Понимаю: вас с отцом напугало новое время, вы теряете веру в завтрашний день; вы видите, как учитель становится все более неуважаемым членом в обществе, как материально нуждается, как ограничен в своей деятельности и вот-вот превратится в технолога; вы тоже, как многие ваши коллеги, сетуете о распущенных нравах подрастающего поколения, о трудностях управления ими и т. д. и т. п. И вы, любящие свою единственную дочь, хотите уберечь меня от тех невзгод, которые переживаете сами, хотите, чтобы моя участь была лучше вашей.

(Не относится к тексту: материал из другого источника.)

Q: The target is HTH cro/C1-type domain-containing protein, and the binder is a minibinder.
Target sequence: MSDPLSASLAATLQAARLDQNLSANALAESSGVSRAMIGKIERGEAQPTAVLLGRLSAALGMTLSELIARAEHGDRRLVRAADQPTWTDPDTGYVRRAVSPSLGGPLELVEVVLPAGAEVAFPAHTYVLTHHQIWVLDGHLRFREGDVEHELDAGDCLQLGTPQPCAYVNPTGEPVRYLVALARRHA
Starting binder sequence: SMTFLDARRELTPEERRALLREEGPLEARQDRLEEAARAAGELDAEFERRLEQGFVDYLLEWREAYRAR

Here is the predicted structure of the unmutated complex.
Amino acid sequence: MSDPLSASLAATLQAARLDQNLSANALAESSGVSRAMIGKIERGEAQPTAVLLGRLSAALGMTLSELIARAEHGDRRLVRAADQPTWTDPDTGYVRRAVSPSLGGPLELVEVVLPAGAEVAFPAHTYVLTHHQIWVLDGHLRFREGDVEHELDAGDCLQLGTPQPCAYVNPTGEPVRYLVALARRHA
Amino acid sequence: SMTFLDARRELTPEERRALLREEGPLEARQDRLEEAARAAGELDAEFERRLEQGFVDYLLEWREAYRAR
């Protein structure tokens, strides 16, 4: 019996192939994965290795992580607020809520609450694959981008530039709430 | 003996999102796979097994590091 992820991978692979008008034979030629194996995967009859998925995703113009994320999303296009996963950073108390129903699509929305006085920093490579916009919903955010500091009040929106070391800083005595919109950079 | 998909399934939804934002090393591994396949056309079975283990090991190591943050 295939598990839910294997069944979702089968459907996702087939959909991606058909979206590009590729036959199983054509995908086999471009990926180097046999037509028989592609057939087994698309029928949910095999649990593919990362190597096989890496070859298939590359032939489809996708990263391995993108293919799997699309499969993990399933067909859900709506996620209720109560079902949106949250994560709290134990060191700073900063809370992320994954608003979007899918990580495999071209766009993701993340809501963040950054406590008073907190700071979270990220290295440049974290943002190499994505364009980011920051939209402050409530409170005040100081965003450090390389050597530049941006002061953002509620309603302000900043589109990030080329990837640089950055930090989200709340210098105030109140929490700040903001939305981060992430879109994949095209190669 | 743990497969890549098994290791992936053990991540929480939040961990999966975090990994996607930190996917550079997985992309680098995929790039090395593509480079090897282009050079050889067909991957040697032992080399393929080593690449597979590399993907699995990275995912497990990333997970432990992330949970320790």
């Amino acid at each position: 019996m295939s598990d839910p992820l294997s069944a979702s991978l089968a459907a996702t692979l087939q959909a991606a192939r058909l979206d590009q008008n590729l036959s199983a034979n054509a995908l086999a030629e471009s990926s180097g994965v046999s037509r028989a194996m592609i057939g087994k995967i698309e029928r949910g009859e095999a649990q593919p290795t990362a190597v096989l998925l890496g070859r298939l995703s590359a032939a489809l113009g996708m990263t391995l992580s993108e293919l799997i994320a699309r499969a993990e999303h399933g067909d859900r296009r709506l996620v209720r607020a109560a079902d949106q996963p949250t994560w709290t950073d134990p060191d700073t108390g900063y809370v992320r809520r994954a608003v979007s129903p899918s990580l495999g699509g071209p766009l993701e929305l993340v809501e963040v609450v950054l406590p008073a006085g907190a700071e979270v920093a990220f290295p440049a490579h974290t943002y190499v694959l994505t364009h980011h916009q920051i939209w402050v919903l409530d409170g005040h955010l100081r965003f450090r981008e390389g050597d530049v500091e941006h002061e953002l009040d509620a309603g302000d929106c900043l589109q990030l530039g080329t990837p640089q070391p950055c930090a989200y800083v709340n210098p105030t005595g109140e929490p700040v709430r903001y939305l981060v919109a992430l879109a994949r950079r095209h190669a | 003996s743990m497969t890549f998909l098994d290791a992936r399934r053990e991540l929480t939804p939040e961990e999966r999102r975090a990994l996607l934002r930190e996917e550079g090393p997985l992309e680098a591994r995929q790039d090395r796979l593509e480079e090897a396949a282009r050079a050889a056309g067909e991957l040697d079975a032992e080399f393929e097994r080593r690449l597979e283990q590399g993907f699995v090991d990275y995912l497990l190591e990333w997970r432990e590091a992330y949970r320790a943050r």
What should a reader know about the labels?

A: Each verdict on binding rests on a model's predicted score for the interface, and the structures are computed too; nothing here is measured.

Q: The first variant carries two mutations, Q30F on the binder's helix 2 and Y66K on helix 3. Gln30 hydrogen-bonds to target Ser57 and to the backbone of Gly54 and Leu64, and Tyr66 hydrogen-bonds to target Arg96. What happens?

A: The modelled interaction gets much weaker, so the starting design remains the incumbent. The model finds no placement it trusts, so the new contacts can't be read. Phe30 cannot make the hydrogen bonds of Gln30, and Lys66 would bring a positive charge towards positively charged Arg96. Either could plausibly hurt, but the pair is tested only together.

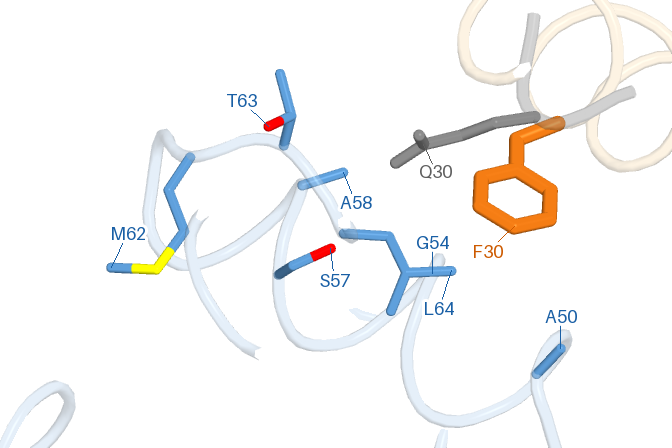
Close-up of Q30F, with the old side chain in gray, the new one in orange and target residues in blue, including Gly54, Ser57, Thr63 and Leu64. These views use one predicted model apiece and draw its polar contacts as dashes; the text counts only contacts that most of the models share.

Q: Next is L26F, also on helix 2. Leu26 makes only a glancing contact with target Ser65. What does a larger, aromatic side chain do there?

Я понимаю вас, любимые. Но попытайтесь теперь понять меня.
В течение четырех лет в университете меня учили всяким педагогическим «наукам», до боли уже известным мне и моим однокурсникам. То, что говорили профессора педагогики и разных методик, все это мною было уже пережито, будучи еще ученицей. Мы с друзьями часто с досадой подытоживали, что университет нам ничего не дает, кроме диплома. А диплом действительно был нам нужен, чтобы, как билет в театр, имели возможность войти в жизнь, как вы, старшие, любите говорить.
Но вот на пятом курсе к нам пришла профессор, улыбающаяся, уже в возрасте. Она сразу расположила нас к себе. Пришла со своей авторской программой об основах гуманной педагогики. Это был курс по выбору. Я записалась в группу этого профессора, вовсе не думая, что мое стабильное сознание будет перевернуто. Но профессору понадобились на это не годы, а всего один семестр. Она приходила к нам с книгами классиков педагогики, давала нам их почитать и учила выискивать подтекст. Так мы пришли к пониманию того, что в основе классической педагогики лежит Святое Писание, она есть детище христианской философии.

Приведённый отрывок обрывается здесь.